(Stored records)
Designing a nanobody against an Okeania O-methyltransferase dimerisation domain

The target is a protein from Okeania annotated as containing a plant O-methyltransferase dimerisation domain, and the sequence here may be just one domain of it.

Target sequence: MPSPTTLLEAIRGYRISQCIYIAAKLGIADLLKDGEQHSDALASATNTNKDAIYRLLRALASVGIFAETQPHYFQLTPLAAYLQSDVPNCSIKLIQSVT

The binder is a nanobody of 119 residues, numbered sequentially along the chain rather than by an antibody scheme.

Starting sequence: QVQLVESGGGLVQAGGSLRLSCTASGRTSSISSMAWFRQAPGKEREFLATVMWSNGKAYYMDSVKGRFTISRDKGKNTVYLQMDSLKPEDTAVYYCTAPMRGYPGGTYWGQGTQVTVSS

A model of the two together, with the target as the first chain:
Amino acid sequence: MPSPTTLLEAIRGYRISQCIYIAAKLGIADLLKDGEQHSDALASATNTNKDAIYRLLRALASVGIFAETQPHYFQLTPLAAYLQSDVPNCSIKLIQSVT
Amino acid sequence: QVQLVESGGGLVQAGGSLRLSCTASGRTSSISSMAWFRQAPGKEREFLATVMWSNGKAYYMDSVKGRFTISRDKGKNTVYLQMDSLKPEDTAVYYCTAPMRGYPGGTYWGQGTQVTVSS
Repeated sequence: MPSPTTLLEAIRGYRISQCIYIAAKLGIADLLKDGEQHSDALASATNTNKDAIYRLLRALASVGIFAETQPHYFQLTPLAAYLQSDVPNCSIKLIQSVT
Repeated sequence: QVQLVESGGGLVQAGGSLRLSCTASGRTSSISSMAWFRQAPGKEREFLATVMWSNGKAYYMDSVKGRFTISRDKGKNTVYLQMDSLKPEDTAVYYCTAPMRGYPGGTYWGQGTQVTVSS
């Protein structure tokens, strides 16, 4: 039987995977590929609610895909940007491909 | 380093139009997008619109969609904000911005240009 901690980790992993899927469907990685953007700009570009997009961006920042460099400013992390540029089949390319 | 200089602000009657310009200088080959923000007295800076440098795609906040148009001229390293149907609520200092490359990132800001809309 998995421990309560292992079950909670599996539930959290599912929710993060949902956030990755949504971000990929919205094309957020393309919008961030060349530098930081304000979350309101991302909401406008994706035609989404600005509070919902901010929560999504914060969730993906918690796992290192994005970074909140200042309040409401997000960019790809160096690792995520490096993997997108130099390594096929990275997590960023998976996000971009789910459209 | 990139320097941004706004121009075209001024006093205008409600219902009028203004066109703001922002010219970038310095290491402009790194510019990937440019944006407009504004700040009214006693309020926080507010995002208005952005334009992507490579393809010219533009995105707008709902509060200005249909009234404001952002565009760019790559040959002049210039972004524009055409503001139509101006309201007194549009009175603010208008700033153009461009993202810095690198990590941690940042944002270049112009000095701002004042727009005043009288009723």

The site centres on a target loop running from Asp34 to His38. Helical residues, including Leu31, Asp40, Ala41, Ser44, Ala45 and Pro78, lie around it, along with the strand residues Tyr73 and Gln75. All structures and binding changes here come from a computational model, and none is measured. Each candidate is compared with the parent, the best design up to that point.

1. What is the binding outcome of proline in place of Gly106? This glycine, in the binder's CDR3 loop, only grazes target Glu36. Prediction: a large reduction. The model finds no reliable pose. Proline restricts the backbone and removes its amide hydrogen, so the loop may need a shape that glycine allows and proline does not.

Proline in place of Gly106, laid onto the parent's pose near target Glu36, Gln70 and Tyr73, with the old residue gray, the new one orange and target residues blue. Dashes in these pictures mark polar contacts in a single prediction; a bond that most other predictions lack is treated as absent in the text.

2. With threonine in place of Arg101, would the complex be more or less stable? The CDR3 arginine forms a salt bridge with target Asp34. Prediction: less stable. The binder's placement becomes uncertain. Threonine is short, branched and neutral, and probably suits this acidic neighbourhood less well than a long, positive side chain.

## DESCRIPTION OF THE TASK
Which lines hold the string "parent"? Copy all of them from the data above.

## SOLUTION TO THE EXERCISE
The site centres on a target loop running from Asp34 to His38. Helical residues, including Leu31, Asp40, Ala41, Ser44, Ala45 and Pro78, lie around it, along with the strand residues Tyr73 and Gln75. All structures and binding changes here come from a computational model, and none is measured. Each candidate is compared with the parent, the best design up to that point.
Proline in place of Gly106, laid onto the parent's pose near target Glu36, Gln70 and Tyr73, with the old residue gray, the new one orange and target residues blue. Dashes in these pictures mark polar contacts in a single prediction; a bond that most other predictions lack is treated as absent in the text.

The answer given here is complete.